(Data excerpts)
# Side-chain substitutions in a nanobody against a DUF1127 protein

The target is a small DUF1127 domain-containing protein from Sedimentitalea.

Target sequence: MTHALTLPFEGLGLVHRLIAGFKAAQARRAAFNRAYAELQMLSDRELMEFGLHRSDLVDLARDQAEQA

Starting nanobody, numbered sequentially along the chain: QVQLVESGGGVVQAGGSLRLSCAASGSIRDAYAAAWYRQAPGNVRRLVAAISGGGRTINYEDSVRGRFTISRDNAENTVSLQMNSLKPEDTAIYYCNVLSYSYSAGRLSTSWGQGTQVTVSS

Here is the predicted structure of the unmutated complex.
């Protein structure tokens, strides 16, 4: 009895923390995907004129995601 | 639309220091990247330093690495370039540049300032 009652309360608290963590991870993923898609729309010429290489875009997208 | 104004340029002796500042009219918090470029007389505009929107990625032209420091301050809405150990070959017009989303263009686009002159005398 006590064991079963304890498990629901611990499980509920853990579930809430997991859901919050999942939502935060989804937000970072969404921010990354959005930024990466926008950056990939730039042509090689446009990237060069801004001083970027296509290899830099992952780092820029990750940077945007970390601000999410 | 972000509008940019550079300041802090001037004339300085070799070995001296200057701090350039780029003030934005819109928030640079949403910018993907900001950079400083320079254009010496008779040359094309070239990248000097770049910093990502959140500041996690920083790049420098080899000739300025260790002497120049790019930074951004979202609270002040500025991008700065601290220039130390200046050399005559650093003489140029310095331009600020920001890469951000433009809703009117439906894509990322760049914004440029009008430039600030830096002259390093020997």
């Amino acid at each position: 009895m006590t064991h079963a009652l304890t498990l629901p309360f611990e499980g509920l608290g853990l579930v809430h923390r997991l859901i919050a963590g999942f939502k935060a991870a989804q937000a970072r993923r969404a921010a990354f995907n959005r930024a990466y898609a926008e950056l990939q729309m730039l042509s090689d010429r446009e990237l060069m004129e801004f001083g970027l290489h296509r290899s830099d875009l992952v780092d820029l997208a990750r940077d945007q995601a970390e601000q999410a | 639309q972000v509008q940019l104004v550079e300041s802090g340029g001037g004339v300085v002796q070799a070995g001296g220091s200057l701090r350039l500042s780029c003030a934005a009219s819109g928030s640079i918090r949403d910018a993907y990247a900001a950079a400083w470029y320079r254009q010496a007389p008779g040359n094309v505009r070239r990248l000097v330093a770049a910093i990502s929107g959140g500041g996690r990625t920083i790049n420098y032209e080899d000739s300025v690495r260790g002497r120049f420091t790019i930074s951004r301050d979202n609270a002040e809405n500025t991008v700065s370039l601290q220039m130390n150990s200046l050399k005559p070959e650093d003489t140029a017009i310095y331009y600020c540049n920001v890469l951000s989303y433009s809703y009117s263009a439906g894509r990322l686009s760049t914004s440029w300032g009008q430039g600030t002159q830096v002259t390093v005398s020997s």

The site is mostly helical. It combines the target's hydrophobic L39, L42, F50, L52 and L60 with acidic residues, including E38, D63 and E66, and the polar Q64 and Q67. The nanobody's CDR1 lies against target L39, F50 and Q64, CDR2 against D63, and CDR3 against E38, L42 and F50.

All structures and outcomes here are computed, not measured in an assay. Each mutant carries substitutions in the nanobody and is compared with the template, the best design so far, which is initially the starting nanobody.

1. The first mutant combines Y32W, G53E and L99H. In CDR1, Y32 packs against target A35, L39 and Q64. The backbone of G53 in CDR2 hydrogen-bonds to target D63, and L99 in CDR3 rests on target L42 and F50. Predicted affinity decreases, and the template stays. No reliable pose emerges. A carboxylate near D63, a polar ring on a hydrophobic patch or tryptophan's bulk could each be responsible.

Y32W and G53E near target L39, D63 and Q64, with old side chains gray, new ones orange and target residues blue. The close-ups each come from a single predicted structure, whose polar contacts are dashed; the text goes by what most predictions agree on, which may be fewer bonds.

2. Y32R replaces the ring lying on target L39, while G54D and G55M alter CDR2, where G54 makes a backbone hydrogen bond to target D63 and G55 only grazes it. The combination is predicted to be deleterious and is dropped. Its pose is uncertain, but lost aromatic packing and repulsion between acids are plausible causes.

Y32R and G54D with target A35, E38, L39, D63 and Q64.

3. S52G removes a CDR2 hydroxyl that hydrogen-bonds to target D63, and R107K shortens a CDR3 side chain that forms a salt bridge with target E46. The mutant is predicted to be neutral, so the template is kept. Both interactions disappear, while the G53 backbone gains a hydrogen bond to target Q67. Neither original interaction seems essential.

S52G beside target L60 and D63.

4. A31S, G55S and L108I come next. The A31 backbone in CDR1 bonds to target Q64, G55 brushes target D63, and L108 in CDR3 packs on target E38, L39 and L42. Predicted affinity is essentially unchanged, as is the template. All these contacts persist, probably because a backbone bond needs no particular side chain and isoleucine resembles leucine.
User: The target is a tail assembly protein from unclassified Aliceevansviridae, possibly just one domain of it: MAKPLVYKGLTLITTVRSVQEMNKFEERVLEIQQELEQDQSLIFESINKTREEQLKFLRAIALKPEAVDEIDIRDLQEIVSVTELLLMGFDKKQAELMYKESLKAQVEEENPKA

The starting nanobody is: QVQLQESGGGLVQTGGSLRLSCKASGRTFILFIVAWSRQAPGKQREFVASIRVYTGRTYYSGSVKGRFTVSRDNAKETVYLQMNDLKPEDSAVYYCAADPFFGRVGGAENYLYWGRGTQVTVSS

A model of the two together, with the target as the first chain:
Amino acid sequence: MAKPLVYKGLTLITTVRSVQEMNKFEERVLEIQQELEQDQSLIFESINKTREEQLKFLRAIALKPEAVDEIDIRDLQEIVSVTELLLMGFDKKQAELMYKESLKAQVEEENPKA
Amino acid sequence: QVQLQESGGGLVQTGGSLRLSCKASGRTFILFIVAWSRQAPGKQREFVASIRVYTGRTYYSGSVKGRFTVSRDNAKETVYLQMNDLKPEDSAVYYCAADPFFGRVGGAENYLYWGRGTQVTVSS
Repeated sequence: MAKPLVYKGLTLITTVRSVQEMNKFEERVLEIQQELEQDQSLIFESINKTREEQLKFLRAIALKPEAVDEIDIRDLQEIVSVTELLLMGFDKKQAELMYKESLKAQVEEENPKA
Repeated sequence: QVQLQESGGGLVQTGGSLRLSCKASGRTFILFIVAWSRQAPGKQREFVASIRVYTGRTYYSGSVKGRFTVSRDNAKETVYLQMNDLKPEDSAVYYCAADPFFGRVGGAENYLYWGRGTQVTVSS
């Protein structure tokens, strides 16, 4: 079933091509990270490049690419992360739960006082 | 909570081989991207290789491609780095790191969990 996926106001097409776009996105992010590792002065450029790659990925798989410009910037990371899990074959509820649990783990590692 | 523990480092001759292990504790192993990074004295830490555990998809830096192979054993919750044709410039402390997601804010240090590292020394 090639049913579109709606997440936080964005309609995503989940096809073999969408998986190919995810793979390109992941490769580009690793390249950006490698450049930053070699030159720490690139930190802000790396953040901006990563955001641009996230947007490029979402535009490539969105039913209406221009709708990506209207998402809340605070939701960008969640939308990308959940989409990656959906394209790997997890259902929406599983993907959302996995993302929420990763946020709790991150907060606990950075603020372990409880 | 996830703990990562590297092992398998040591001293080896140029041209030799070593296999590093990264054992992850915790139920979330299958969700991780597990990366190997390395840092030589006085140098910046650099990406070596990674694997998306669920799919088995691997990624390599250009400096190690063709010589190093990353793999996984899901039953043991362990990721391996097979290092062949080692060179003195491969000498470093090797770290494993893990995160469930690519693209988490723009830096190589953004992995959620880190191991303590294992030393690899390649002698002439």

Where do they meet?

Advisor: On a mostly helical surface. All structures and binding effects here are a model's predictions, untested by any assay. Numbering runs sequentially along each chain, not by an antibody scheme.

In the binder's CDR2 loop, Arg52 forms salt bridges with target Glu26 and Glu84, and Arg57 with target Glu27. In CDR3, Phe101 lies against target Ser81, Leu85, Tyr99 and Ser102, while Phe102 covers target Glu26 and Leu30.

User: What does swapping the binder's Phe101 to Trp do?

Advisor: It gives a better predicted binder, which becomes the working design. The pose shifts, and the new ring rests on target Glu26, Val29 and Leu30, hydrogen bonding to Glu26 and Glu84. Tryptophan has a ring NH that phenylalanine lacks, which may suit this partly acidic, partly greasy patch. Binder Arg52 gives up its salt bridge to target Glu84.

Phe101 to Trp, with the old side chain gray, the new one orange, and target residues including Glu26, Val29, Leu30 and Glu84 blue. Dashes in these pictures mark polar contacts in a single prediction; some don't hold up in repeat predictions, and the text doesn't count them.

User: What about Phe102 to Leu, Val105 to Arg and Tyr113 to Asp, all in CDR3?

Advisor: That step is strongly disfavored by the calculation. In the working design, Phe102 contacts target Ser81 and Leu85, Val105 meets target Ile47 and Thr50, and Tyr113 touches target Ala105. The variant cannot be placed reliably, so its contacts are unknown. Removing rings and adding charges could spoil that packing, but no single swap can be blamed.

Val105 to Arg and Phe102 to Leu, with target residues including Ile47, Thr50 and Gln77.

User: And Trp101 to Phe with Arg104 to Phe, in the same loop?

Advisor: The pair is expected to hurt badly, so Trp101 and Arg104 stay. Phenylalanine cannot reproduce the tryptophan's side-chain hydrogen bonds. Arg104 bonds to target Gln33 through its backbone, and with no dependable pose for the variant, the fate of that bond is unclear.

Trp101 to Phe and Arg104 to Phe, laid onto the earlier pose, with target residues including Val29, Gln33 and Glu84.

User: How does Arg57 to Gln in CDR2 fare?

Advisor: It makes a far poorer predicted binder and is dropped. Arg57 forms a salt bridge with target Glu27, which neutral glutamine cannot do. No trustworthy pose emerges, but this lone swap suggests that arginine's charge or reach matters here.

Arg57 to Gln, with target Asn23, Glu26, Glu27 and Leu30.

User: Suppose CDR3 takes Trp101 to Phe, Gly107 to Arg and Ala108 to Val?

▶ _Your goal_
A single number is the whole answer here: the number of lines in the data containing "design".

▶ _Output of the exercise_
3